In a brief aside Professor Davies explained the significance of the bicycle to the paper’s title. Ramsay used this method of transport to travel between his home at 12 Arundel Gardens and UCL, a journey which he recorded as taking 18 minutes. Ramsay’s choice of transport reflected his personality, with Frederick Donnan famously commenting that ‘what an ordinary, very active man would do on a Monday, Sir William Ramsay did on a Saturday afternoon’. Professor Davies highlighted the significance of Ramsay’s work for chemistry at UCL. This not only included his research achievements but also the chemists that he produced: twenty-eight professors, thirteen Fellows of the Royal Society and three Nobel Prize winners all benefited from Ramsay’s expertise. The Nobel Prize winners included Frederick Soddy who worked with Ramsay at UCL on radium emanation and together they obtained another gas, radon. This discovery completed the new group of the periodic table and underlined Ramsay’s status as a great experimenter who could design new apparatus to further the course of chemical knowledge.

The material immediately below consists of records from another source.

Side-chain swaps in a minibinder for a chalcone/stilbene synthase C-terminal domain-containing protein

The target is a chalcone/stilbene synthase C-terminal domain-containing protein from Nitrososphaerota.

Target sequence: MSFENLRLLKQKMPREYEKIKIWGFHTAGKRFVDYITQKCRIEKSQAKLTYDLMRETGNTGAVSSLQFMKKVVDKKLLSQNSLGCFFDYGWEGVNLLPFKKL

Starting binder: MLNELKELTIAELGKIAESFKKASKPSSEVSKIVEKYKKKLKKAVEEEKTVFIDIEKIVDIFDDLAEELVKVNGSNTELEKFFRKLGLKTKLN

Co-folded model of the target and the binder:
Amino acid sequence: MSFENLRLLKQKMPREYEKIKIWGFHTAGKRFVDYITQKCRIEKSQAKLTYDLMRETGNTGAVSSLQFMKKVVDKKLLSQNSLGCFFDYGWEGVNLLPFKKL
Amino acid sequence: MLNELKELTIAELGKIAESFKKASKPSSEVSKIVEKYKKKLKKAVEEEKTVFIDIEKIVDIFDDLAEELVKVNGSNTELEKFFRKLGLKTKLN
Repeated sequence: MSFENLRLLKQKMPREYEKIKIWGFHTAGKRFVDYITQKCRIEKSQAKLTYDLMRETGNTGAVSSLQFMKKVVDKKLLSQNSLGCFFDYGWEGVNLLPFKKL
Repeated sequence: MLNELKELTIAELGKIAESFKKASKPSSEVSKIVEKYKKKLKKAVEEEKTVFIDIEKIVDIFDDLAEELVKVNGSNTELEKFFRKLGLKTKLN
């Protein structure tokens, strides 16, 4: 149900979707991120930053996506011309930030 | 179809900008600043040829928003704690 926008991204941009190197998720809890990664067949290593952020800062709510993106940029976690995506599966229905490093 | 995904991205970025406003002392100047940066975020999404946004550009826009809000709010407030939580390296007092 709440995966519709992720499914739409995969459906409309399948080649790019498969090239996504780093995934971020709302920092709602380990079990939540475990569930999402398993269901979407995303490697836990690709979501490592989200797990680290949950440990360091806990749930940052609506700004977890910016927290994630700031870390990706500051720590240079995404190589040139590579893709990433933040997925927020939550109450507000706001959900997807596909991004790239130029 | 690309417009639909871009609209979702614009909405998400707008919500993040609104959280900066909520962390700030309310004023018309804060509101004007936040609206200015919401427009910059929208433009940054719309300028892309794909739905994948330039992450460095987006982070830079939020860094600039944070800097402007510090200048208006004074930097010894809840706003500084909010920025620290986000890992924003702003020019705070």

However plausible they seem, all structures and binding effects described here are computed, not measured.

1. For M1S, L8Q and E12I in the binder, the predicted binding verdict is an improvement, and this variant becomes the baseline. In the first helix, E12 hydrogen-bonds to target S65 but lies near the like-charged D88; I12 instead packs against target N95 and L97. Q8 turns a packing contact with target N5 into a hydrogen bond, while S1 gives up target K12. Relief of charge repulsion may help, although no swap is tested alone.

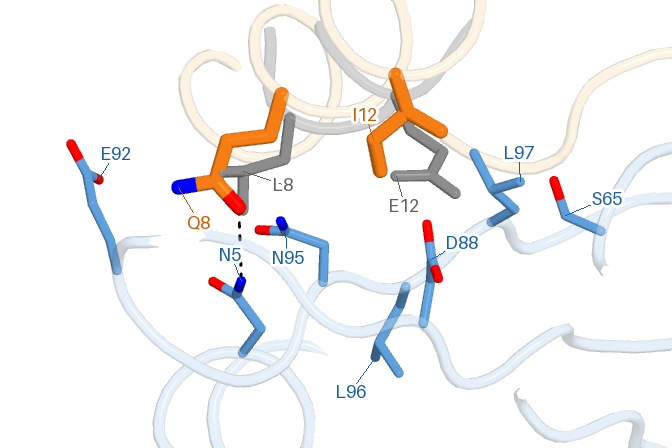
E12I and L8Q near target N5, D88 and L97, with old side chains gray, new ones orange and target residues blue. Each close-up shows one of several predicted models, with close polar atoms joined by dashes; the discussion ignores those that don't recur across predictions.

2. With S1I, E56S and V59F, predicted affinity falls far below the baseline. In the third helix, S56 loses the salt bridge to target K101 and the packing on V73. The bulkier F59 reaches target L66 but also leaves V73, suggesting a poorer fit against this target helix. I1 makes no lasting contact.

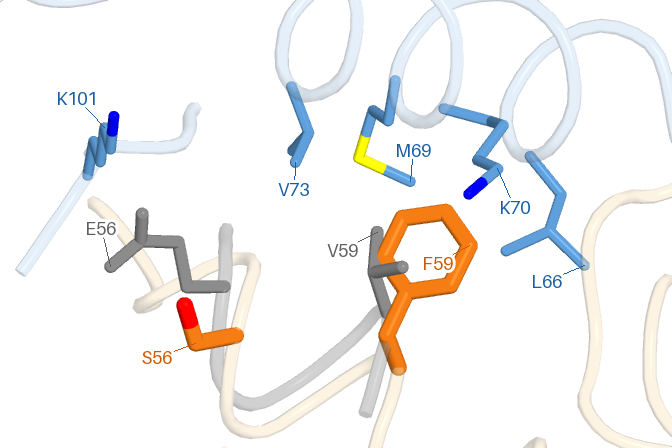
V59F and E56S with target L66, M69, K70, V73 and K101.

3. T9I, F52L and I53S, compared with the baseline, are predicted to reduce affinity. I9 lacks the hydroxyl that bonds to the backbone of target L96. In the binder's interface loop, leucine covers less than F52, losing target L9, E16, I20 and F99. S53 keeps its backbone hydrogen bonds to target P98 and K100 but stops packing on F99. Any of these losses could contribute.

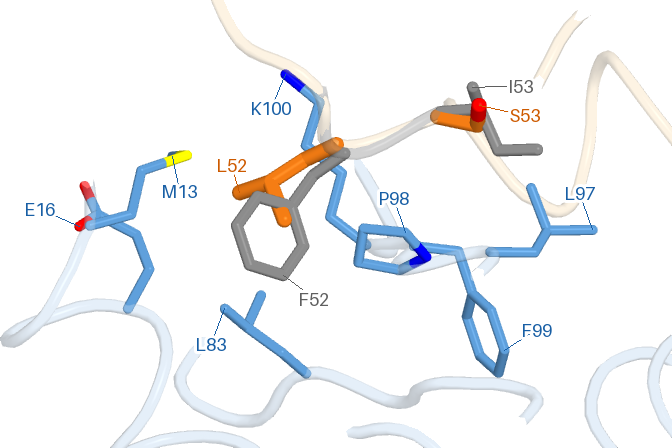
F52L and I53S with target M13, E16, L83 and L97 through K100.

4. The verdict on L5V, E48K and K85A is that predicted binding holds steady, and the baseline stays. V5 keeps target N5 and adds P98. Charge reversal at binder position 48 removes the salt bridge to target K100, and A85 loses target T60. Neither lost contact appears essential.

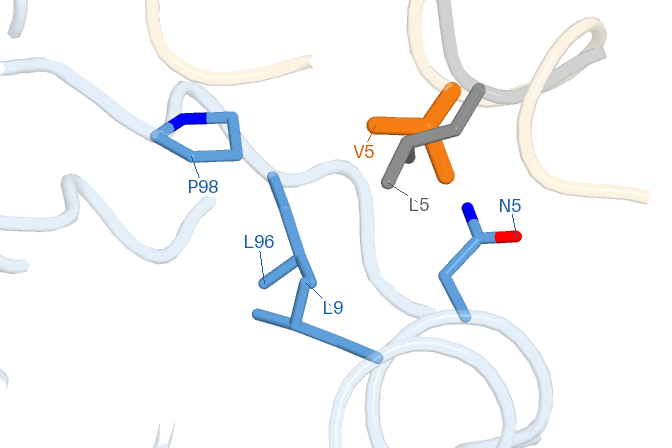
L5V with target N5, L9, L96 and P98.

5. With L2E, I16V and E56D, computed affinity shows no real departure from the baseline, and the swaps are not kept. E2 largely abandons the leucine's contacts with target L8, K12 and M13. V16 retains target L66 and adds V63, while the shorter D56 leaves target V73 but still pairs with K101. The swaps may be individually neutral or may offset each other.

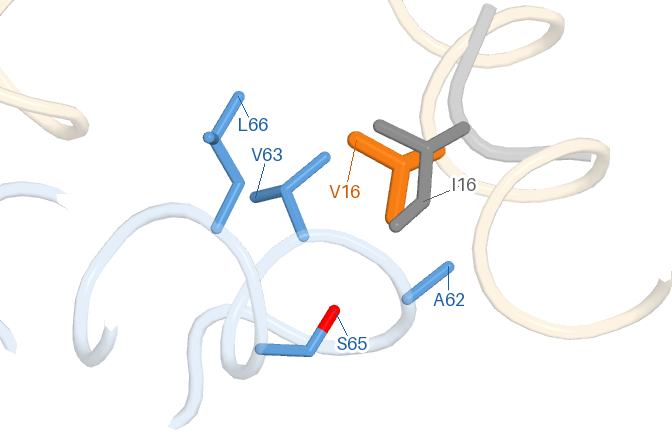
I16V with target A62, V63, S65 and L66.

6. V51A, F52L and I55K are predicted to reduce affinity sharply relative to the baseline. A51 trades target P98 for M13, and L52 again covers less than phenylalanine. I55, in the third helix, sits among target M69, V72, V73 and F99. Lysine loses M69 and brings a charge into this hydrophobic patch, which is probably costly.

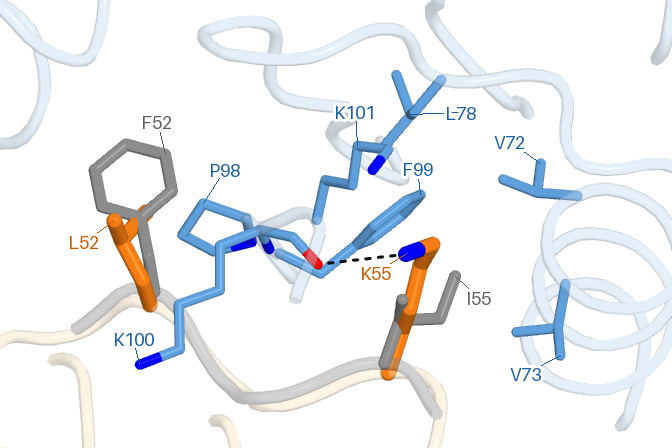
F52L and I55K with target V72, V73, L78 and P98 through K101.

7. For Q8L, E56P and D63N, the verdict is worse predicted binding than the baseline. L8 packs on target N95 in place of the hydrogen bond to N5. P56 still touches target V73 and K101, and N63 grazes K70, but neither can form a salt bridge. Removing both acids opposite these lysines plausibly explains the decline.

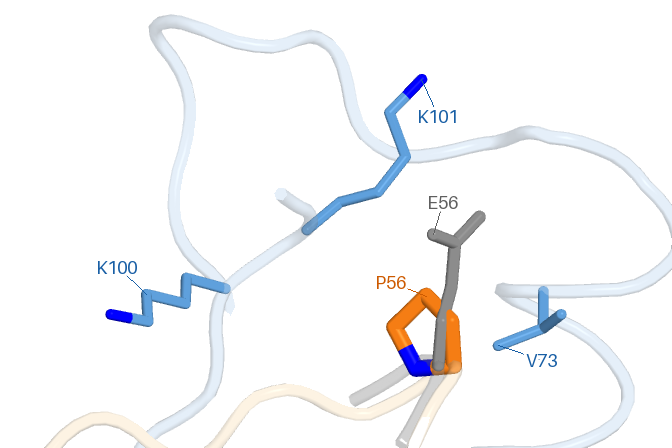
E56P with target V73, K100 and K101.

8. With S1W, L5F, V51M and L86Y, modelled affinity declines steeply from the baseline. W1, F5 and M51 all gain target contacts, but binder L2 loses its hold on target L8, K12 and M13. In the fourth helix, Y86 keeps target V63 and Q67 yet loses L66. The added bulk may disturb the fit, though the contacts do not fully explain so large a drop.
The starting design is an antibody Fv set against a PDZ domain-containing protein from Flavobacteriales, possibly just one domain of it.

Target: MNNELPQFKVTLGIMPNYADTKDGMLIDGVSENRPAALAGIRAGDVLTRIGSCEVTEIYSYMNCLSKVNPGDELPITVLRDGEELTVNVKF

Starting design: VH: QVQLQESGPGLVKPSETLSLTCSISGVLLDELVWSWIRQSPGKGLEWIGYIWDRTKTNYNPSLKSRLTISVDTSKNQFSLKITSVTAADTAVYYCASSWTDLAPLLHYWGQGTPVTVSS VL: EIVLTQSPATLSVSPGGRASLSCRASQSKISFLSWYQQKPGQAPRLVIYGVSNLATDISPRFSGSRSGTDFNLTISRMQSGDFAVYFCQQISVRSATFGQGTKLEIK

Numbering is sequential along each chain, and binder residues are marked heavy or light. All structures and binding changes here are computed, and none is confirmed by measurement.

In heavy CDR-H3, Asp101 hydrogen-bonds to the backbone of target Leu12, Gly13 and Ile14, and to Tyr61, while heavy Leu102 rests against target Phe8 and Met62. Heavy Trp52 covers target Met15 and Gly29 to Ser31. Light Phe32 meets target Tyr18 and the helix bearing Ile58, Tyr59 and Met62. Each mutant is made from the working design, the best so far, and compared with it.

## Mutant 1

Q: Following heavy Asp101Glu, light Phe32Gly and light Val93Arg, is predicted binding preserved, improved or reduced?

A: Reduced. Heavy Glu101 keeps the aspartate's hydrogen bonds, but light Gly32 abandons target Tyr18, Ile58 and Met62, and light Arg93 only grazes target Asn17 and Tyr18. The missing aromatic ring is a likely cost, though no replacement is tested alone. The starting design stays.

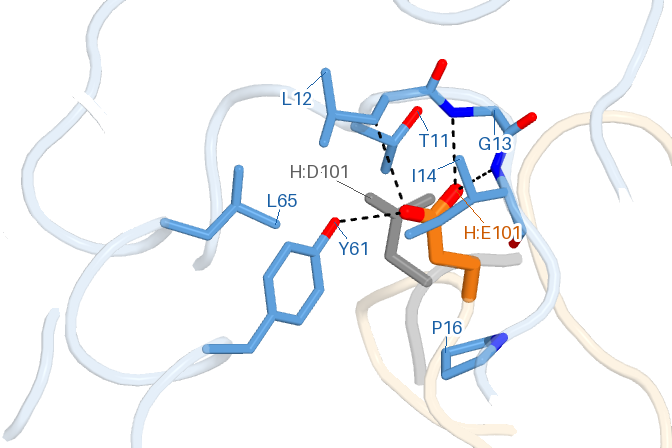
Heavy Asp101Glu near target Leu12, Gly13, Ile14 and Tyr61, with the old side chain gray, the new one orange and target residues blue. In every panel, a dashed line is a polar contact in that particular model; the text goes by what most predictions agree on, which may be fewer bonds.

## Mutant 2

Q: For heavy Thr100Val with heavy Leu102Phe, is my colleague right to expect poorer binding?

As part of the commemorations of Ramsay’s Nobel Prize various artefacts such as his Nobel Prize Medal and Citation, in addition to apparatus constructed by him for his work on the noble gases were on display in the lecture theatre. At the end of Professor Davies’ lecture, the audience moved to the Slade School of Art (the former site of the UCL chemistry laboratories) where a Royal Society of Chemistry Historic Chemical Landmark Plaque was unveiled by UCL Provost Professor Malcolm Grant.